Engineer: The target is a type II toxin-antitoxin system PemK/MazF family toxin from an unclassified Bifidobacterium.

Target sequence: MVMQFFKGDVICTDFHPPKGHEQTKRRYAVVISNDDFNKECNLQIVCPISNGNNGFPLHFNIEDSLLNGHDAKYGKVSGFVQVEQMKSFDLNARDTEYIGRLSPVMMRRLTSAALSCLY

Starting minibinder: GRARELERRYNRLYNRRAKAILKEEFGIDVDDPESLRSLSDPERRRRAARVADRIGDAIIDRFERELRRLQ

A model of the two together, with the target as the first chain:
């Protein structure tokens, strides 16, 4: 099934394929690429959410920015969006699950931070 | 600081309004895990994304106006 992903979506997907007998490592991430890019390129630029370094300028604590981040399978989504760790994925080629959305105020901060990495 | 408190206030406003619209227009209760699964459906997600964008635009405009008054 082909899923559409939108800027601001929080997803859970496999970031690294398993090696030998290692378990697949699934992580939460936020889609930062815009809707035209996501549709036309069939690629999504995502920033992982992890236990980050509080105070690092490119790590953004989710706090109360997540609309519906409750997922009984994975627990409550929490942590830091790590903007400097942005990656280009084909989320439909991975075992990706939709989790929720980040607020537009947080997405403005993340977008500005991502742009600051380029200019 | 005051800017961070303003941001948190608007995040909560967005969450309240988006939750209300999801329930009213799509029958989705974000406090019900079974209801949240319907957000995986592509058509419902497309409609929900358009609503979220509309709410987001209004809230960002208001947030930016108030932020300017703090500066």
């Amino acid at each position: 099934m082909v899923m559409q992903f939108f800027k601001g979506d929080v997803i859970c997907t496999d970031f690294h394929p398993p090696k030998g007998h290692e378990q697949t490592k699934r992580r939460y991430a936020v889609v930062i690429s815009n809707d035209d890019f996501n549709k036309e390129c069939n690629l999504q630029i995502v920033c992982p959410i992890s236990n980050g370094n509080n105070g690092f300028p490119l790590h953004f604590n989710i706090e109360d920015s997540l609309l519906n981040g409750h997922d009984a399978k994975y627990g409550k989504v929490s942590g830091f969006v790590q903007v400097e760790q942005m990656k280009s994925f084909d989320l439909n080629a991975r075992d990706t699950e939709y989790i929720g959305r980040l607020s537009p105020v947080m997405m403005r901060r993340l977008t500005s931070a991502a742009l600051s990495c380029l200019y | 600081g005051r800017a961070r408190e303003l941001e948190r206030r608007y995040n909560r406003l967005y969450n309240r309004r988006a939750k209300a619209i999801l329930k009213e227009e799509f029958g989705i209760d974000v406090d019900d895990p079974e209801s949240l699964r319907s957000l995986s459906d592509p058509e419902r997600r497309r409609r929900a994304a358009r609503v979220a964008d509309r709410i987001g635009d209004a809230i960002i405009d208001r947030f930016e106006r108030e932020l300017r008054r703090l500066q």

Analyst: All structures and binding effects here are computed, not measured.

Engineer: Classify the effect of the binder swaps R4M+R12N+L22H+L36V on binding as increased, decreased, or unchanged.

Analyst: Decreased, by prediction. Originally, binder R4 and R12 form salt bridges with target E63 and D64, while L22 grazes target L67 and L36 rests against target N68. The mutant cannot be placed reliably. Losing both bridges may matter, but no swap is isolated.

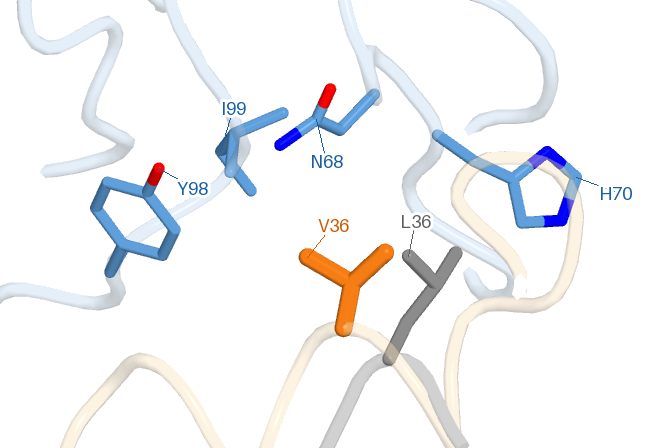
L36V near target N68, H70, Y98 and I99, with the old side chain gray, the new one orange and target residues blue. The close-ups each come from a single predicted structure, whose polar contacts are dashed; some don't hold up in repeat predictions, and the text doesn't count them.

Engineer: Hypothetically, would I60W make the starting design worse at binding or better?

****

• **WHAT IS EXPECTED**
Keeping the pictures out, output the records from above exactly and completely.

• **RESPONSE AREA**
Engineer: The target is a type II toxin-antitoxin system PemK/MazF family toxin from an unclassified Bifidobacterium.

Target sequence: MVMQFFKGDVICTDFHPPKGHEQTKRRYAVVISNDDFNKECNLQIVCPISNGNNGFPLHFNIEDSLLNGHDAKYGKVSGFVQVEQMKSFDLNARDTEYIGRLSPVMMRRLTSAALSCLY

Starting minibinder: GRARELERRYNRLYNRRAKAILKEEFGIDVDDPESLRSLSDPERRRRAARVADRIGDAIIDRFERELRRLQ

A model of the two together, with the target as the first chain:
């Protein structure tokens, strides 16, 4: 099934394929690429959410920015969006699950931070 | 600081309004895990994304106006 992903979506997907007998490592991430890019390129630029370094300028604590981040399978989504760790994925080629959305105020901060990495 | 408190206030406003619209227009209760699964459906997600964008635009405009008054 082909899923559409939108800027601001929080997803859970496999970031690294398993090696030998290692378990697949699934992580939460936020889609930062815009809707035209996501549709036309069939690629999504995502920033992982992890236990980050509080105070690092490119790590953004989710706090109360997540609309519906409750997922009984994975627990409550929490942590830091790590903007400097942005990656280009084909989320439909991975075992990706939709989790929720980040607020537009947080997405403005993340977008500005991502742009600051380029200019 | 005051800017961070303003941001948190608007995040909560967005969450309240988006939750209300999801329930009213799509029958989705974000406090019900079974209801949240319907957000995986592509058509419902497309409609929900358009609503979220509309709410987001209004809230960002208001947030930016108030932020300017703090500066």
């Amino acid at each position: 099934m082909v899923m559409q992903f939108f800027k601001g979506d929080v997803i859970c997907t496999d970031f690294h394929p398993p090696k030998g007998h290692e378990q697949t490592k699934r992580r939460y991430a936020v889609v930062i690429s815009n809707d035209d890019f996501n549709k036309e390129c069939n690629l999504q630029i995502v920033c992982p959410i992890s236990n980050g370094n509080n105070g690092f300028p490119l790590h953004f604590n989710i706090e109360d920015s997540l609309l519906n981040g409750h997922d009984a399978k994975y627990g409550k989504v929490s942590g830091f969006v790590q903007v400097e760790q942005m990656k280009s994925f084909d989320l439909n080629a991975r075992d990706t699950e939709y989790i929720g959305r980040l607020s537009p105020v947080m997405m403005r901060r993340l977008t500005s931070a991502a742009l600051s990495c380029l200019y | 600081g005051r800017a961070r408190e303003l941001e948190r206030r608007y995040n909560r406003l967005y969450n309240r309004r988006a939750k209300a619209i999801l329930k009213e227009e799509f029958g989705i209760d974000v406090d019900d895990p079974e209801s949240l699964r319907s957000l995986s459906d592509p058509e419902r997600r497309r409609r929900a994304a358009r609503v979220a964008d509309r709410i987001g635009d209004a809230i960002i405009d208001r947030f930016e106006r108030e932020l300017r008054r703090l500066q």

Analyst: All structures and binding effects here are computed, not measured.

Engineer: Classify the effect of the binder swaps R4M+R12N+L22H+L36V on binding as increased, decreased, or unchanged.

Analyst: Decreased, by prediction. Originally, binder R4 and R12 form salt bridges with target E63 and D64, while L22 grazes target L67 and L36 rests against target N68. The mutant cannot be placed reliably. Losing both bridges may matter, but no swap is isolated.

L36V near target N68, H70, Y98 and I99, with the old side chain gray, the new one orange and target residues blue. The close-ups each come from a single predicted structure, whose polar contacts are dashed; some don't hold up in repeat predictions, and the text doesn't count them.

Engineer: Hypothetically, would I60W make the starting design worse at binding or better?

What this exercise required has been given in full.